- Work instruction -
Below are some records. Write out exactly their lines from the one with "Methionine 81 to phenylalanine, with" through the one with "## 5. Glycine 82 to tyrosine", and leave the pictures behind.
# # #
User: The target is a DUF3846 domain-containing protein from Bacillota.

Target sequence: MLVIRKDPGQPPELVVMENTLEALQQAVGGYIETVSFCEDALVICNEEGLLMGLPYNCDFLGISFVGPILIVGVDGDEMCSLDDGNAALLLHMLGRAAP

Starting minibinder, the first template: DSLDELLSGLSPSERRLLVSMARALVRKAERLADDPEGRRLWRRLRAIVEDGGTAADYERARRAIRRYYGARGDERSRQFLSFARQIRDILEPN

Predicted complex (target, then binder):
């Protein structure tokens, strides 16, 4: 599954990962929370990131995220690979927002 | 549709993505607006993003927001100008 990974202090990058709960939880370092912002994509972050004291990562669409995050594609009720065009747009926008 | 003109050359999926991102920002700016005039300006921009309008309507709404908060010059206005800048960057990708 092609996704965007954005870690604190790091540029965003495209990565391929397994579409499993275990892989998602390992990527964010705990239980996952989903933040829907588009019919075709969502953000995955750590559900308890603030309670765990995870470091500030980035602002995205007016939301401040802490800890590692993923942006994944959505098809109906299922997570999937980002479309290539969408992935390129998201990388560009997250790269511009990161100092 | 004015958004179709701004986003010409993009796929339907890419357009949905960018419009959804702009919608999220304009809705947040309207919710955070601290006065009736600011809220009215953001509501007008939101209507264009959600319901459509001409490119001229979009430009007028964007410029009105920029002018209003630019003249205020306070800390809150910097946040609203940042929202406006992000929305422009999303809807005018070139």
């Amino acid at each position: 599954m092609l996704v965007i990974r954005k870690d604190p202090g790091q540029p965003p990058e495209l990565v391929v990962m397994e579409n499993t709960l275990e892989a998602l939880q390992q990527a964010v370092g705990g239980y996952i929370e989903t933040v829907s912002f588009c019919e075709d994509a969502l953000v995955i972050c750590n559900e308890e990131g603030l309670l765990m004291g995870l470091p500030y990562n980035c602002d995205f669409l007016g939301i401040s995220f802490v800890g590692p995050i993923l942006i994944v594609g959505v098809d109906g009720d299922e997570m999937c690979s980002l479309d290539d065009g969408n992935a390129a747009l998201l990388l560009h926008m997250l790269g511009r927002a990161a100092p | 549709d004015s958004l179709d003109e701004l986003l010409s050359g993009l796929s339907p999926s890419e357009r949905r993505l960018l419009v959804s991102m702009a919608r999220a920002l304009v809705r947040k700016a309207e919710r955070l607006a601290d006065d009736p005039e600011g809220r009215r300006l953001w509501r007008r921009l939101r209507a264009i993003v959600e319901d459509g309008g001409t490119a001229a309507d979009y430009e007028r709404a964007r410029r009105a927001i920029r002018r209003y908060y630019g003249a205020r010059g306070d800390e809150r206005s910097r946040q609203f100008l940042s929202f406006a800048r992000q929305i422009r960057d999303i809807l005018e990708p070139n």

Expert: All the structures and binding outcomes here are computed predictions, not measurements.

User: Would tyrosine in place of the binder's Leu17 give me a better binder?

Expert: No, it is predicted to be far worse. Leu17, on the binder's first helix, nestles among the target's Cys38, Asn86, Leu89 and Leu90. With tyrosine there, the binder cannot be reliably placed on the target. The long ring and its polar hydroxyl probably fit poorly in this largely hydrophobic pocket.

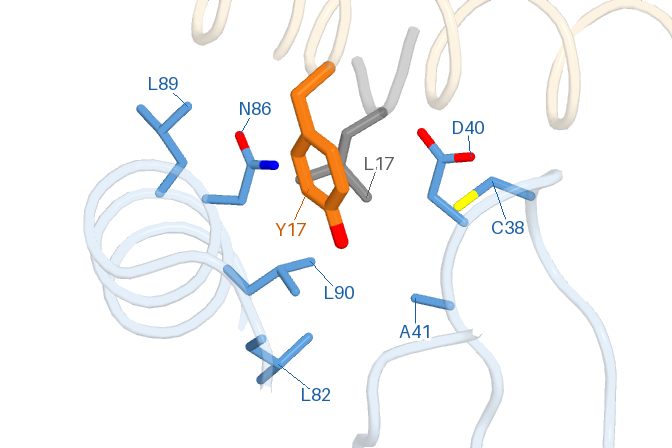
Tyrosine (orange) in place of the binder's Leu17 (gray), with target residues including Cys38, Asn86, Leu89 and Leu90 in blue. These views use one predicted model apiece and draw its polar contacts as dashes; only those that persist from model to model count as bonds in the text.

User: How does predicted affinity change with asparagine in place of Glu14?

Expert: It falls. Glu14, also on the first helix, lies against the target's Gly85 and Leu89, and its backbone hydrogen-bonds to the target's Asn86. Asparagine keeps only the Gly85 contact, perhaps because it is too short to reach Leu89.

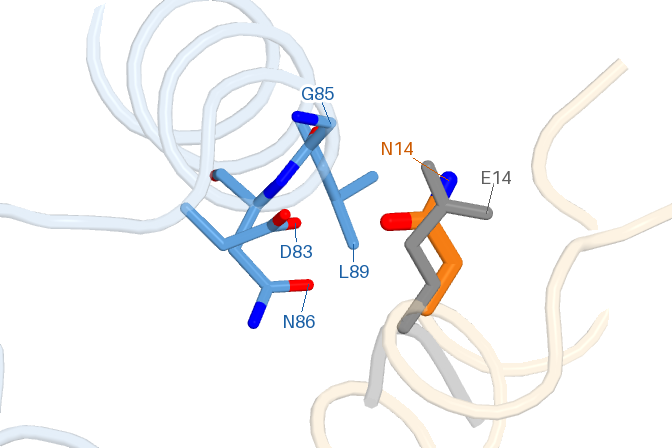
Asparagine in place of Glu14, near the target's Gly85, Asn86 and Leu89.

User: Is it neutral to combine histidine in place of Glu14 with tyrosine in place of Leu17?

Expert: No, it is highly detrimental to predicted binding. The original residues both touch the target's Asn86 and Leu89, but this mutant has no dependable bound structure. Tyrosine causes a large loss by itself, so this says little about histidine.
# # #
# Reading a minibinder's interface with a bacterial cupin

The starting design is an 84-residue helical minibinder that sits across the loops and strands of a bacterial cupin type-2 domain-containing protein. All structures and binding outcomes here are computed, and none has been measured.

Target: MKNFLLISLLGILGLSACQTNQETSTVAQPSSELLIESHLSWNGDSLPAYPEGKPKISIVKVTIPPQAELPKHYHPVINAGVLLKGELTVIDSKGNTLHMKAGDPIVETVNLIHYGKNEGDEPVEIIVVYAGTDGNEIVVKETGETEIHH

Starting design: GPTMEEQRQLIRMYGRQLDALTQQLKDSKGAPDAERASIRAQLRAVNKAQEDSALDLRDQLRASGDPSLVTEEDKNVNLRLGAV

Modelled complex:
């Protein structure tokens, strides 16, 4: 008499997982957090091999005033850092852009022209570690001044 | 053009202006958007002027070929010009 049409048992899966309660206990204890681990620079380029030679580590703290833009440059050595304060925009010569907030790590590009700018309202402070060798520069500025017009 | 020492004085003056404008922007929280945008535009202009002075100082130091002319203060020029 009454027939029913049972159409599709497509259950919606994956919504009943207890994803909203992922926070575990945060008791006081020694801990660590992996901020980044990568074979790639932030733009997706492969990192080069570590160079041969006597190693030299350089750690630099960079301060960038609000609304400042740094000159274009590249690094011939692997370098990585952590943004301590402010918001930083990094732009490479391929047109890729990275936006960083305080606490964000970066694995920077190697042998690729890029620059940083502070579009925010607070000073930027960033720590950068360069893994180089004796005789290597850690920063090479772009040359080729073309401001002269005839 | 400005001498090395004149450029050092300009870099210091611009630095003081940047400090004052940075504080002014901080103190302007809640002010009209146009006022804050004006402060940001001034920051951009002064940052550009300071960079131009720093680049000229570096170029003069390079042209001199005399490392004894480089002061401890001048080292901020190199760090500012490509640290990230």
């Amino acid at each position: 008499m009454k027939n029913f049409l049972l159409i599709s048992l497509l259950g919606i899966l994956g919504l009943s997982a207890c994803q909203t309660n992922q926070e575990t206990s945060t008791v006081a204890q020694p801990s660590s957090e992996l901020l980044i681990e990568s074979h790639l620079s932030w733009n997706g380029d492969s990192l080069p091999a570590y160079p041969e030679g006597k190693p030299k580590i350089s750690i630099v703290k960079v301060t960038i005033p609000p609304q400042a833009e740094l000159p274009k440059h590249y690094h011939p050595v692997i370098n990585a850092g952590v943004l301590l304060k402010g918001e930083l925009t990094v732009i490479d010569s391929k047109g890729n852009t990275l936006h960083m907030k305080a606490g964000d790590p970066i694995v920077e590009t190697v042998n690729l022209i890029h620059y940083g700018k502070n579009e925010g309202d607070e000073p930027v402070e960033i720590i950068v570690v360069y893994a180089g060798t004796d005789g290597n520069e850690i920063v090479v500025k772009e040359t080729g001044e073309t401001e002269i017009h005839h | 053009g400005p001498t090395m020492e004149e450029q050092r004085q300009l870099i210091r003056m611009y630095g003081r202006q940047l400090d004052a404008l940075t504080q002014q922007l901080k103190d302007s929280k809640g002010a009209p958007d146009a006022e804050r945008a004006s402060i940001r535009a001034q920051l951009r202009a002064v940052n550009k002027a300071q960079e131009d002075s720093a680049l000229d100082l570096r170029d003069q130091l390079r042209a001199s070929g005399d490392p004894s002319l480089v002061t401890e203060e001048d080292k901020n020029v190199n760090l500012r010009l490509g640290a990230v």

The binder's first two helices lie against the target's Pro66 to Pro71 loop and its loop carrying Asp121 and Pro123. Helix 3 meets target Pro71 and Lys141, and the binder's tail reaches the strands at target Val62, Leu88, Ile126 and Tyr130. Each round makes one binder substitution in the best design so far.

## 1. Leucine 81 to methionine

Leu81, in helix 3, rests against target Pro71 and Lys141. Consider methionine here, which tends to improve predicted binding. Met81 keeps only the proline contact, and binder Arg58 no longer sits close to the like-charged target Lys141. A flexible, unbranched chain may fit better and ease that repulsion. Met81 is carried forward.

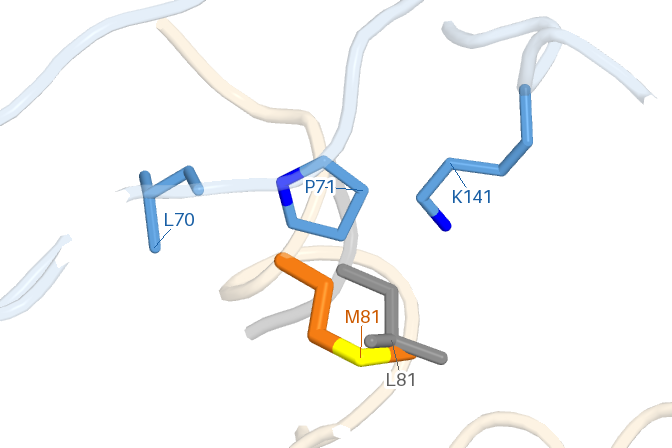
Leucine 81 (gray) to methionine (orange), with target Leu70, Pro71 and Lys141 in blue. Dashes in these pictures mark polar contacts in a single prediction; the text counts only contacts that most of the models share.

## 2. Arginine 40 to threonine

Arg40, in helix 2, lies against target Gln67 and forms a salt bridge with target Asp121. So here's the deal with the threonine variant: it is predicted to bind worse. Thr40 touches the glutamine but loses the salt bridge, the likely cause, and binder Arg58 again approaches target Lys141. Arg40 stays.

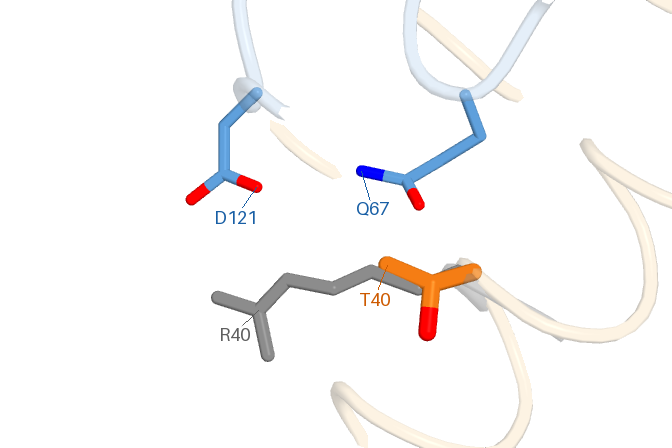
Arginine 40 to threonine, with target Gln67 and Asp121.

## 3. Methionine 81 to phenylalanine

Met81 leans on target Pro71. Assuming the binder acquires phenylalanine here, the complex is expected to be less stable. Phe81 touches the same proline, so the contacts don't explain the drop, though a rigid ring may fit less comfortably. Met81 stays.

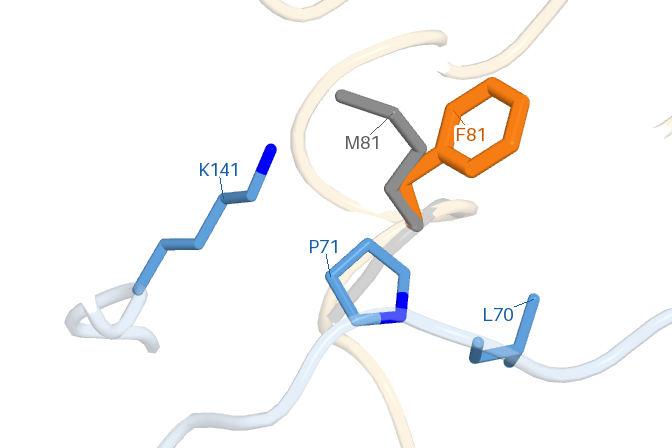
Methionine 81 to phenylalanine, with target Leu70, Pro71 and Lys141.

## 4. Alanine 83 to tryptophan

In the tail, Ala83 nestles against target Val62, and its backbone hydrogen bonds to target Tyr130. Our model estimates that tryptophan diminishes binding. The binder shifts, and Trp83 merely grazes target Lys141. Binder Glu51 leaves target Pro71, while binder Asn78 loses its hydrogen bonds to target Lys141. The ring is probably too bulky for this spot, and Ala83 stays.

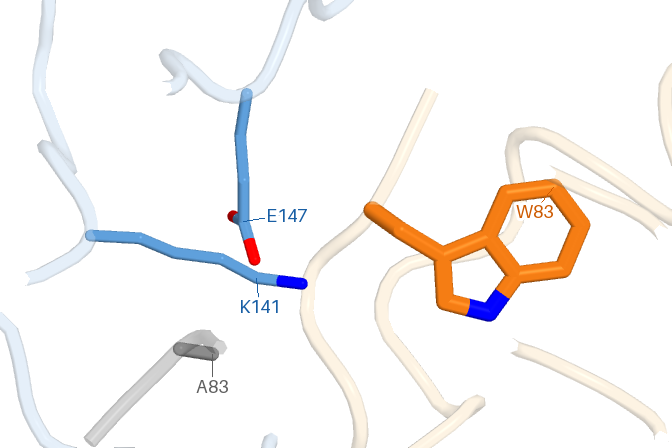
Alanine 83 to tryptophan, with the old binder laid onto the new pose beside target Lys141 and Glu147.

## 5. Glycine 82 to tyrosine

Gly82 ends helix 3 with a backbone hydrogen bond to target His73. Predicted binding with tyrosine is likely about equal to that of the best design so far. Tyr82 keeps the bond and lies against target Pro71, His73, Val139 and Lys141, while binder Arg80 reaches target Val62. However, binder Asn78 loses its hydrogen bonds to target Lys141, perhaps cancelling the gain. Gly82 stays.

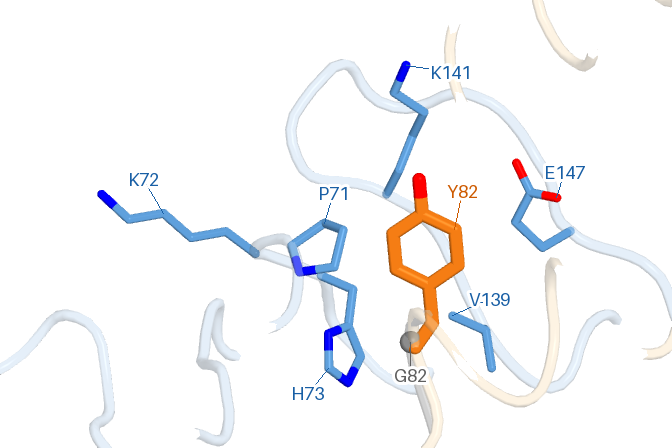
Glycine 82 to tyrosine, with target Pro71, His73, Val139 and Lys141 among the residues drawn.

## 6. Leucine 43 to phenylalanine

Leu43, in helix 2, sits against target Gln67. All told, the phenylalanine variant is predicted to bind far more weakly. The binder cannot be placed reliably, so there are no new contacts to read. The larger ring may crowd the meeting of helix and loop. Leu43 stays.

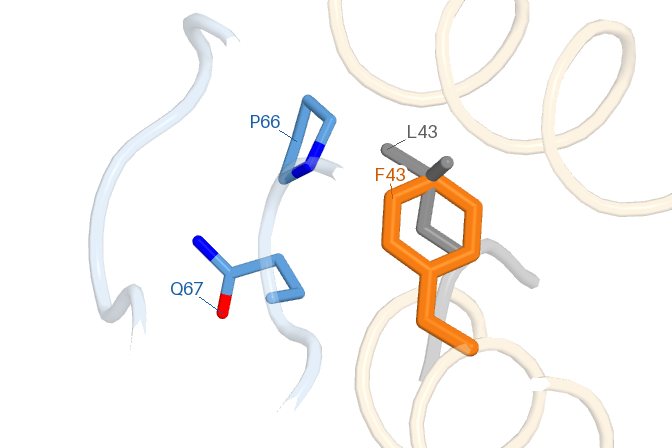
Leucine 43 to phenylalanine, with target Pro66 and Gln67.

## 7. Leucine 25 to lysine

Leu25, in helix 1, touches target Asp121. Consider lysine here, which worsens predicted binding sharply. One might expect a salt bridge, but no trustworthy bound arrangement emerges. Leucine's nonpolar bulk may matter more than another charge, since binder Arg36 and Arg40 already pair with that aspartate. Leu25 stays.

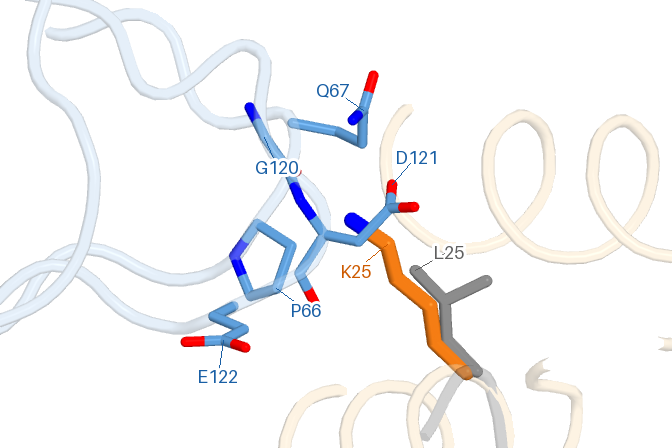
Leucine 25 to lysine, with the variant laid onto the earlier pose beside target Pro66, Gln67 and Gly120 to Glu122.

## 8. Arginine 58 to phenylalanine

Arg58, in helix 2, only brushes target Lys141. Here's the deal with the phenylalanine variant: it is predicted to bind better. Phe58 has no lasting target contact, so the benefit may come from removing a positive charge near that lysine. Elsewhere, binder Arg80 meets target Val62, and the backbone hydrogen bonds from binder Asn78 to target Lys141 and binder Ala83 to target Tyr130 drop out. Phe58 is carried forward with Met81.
# # #
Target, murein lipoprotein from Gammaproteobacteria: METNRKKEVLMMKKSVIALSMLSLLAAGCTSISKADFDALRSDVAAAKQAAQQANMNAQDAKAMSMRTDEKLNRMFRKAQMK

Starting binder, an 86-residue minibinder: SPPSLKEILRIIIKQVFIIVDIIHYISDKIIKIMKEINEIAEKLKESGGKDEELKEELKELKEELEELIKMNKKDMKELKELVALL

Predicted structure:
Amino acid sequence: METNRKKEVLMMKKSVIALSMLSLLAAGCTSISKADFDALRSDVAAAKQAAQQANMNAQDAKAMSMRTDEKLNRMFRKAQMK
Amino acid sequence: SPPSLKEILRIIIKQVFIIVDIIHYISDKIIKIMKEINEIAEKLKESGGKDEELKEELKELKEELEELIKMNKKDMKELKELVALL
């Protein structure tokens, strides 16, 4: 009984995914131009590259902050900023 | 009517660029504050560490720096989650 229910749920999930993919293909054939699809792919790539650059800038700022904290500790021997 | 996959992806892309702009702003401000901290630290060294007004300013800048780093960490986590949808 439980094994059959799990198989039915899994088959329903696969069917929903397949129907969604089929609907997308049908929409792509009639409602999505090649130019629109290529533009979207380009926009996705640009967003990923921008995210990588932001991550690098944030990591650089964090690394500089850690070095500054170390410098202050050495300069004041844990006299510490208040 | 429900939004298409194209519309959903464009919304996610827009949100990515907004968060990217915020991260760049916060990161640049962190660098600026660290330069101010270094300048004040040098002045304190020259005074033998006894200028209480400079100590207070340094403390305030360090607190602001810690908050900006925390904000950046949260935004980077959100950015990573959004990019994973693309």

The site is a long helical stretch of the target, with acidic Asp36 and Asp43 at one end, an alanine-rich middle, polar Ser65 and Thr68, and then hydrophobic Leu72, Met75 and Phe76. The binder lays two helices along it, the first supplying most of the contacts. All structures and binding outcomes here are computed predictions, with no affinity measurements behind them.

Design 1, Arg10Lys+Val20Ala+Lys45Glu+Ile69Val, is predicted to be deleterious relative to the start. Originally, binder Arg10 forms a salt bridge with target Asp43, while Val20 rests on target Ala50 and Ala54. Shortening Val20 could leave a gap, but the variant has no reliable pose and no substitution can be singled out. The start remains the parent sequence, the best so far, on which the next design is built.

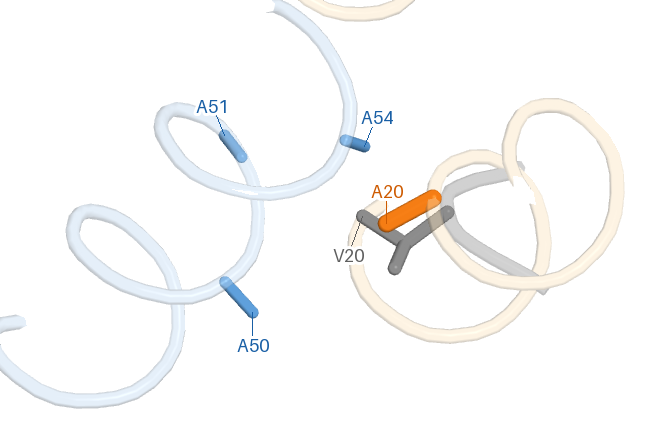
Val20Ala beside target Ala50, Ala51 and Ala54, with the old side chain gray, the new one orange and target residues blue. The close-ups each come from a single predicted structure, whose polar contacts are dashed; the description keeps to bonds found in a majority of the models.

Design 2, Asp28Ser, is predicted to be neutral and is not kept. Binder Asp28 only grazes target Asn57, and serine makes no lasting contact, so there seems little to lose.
# # #
- Solution -
Methionine 81 to phenylalanine, with target Leu70, Pro71 and Lys141.

## 4. Alanine 83 to tryptophan

In the tail, Ala83 nestles against target Val62, and its backbone hydrogen bonds to target Tyr130. Our model estimates that tryptophan diminishes binding. The binder shifts, and Trp83 merely grazes target Lys141. Binder Glu51 leaves target Pro71, while binder Asn78 loses its hydrogen bonds to target Lys141. The ring is probably too bulky for this spot, and Ala83 stays.

Alanine 83 to tryptophan, with the old binder laid onto the new pose beside target Lys141 and Glu147.

## 5. Glycine 82 to tyrosine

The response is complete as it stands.